◆ Task item ◆
Starting with the first line of the records, write out each line exactly until you have included the line containing "All structures and".

◆ Data for processing ◆

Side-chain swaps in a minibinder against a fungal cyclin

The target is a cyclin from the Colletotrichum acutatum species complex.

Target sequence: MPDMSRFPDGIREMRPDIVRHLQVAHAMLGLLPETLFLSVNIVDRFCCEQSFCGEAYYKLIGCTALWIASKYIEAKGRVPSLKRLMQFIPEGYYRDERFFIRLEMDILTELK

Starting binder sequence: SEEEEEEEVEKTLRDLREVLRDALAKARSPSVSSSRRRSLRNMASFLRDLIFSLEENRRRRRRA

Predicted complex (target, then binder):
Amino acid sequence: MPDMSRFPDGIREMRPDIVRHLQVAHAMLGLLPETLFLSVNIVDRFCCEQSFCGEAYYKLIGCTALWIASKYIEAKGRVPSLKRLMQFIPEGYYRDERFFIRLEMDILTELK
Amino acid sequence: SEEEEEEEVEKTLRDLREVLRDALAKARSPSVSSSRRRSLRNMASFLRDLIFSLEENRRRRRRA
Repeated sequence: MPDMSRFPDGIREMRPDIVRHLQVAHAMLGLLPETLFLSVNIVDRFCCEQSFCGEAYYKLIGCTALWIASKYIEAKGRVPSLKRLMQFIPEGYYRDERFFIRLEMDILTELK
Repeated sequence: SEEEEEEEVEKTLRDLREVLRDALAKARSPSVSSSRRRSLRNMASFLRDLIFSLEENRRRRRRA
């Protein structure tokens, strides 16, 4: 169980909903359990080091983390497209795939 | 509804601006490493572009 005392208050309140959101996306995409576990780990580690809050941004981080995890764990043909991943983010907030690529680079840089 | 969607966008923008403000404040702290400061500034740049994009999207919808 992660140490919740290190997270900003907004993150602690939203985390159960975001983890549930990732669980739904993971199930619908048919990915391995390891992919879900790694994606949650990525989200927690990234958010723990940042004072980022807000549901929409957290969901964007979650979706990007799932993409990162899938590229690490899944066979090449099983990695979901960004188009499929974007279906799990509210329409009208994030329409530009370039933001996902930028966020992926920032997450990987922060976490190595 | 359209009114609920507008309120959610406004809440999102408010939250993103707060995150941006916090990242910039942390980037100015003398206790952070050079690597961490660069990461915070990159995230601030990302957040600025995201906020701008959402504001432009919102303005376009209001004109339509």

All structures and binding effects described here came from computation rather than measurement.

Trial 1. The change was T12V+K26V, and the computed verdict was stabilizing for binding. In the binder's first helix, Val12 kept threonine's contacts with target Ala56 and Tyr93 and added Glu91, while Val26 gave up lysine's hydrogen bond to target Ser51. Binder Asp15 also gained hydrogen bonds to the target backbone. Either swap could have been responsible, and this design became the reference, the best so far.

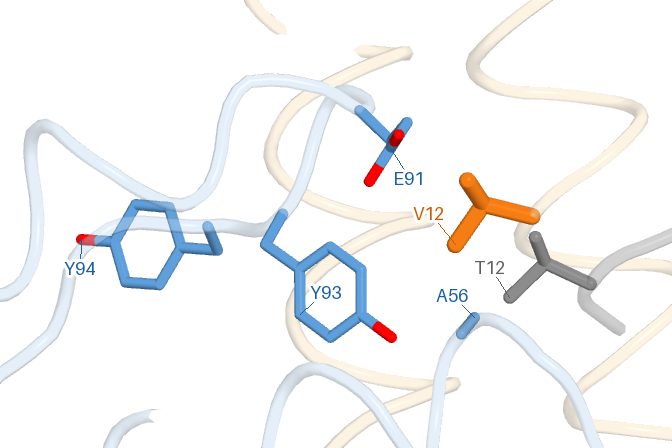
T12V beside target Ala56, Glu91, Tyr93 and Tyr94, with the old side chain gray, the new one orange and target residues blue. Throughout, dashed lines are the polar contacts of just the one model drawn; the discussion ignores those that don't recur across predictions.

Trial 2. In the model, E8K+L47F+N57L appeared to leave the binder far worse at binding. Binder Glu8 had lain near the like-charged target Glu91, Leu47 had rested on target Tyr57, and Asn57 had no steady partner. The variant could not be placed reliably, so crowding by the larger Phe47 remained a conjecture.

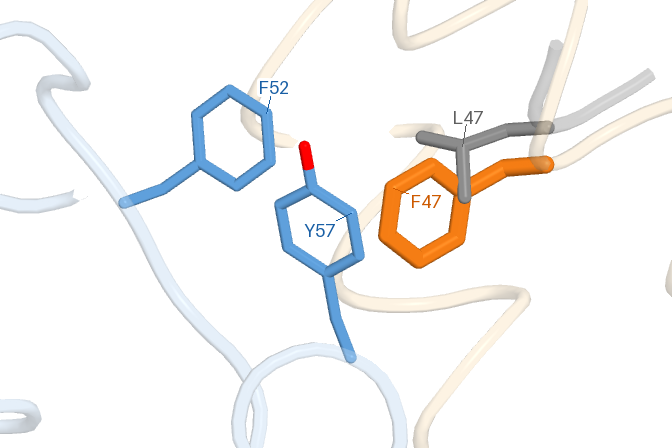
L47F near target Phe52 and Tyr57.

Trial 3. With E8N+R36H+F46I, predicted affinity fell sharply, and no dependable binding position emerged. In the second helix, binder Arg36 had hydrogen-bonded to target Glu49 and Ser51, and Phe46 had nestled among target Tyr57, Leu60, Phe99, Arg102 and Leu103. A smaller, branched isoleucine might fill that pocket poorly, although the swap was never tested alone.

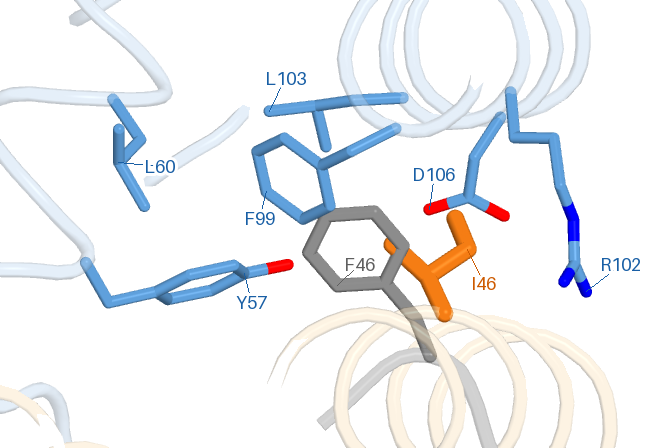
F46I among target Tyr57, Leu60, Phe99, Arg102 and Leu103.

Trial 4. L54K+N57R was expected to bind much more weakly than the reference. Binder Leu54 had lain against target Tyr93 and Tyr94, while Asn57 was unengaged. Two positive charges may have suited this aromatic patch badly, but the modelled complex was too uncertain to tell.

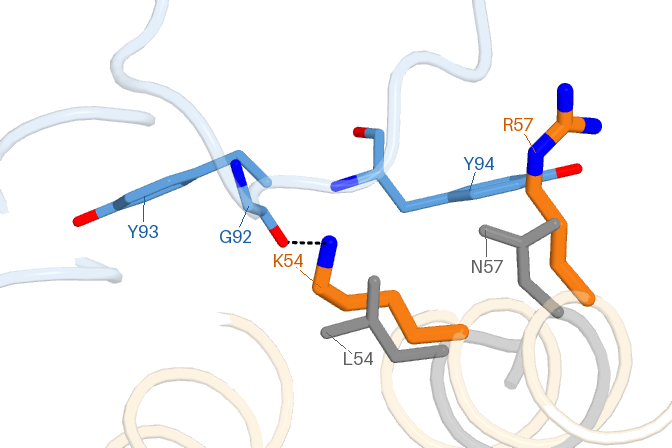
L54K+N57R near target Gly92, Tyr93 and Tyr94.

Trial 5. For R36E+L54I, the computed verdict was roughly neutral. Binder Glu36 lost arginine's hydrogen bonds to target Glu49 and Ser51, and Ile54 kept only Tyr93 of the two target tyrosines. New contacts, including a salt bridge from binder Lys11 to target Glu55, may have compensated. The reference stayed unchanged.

◆ Solution ◆
Side-chain swaps in a minibinder against a fungal cyclin

The target is a cyclin from the Colletotrichum acutatum species complex.

Target sequence: MPDMSRFPDGIREMRPDIVRHLQVAHAMLGLLPETLFLSVNIVDRFCCEQSFCGEAYYKLIGCTALWIASKYIEAKGRVPSLKRLMQFIPEGYYRDERFFIRLEMDILTELK

Starting binder sequence: SEEEEEEEVEKTLRDLREVLRDALAKARSPSVSSSRRRSLRNMASFLRDLIFSLEENRRRRRRA

Predicted complex (target, then binder):
Amino acid sequence: MPDMSRFPDGIREMRPDIVRHLQVAHAMLGLLPETLFLSVNIVDRFCCEQSFCGEAYYKLIGCTALWIASKYIEAKGRVPSLKRLMQFIPEGYYRDERFFIRLEMDILTELK
Amino acid sequence: SEEEEEEEVEKTLRDLREVLRDALAKARSPSVSSSRRRSLRNMASFLRDLIFSLEENRRRRRRA
Repeated sequence: MPDMSRFPDGIREMRPDIVRHLQVAHAMLGLLPETLFLSVNIVDRFCCEQSFCGEAYYKLIGCTALWIASKYIEAKGRVPSLKRLMQFIPEGYYRDERFFIRLEMDILTELK
Repeated sequence: SEEEEEEEVEKTLRDLREVLRDALAKARSPSVSSSRRRSLRNMASFLRDLIFSLEENRRRRRRA
């Protein structure tokens, strides 16, 4: 169980909903359990080091983390497209795939 | 509804601006490493572009 005392208050309140959101996306995409576990780990580690809050941004981080995890764990043909991943983010907030690529680079840089 | 969607966008923008403000404040702290400061500034740049994009999207919808 992660140490919740290190997270900003907004993150602690939203985390159960975001983890549930990732669980739904993971199930619908048919990915391995390891992919879900790694994606949650990525989200927690990234958010723990940042004072980022807000549901929409957290969901964007979650979706990007799932993409990162899938590229690490899944066979090449099983990695979901960004188009499929974007279906799990509210329409009208994030329409530009370039933001996902930028966020992926920032997450990987922060976490190595 | 359209009114609920507008309120959610406004809440999102408010939250993103707060995150941006916090990242910039942390980037100015003398206790952070050079690597961490660069990461915070990159995230601030990302957040600025995201906020701008959402504001432009919102303005376009209001004109339509």

All structures and binding effects described here came from computation rather than measurement.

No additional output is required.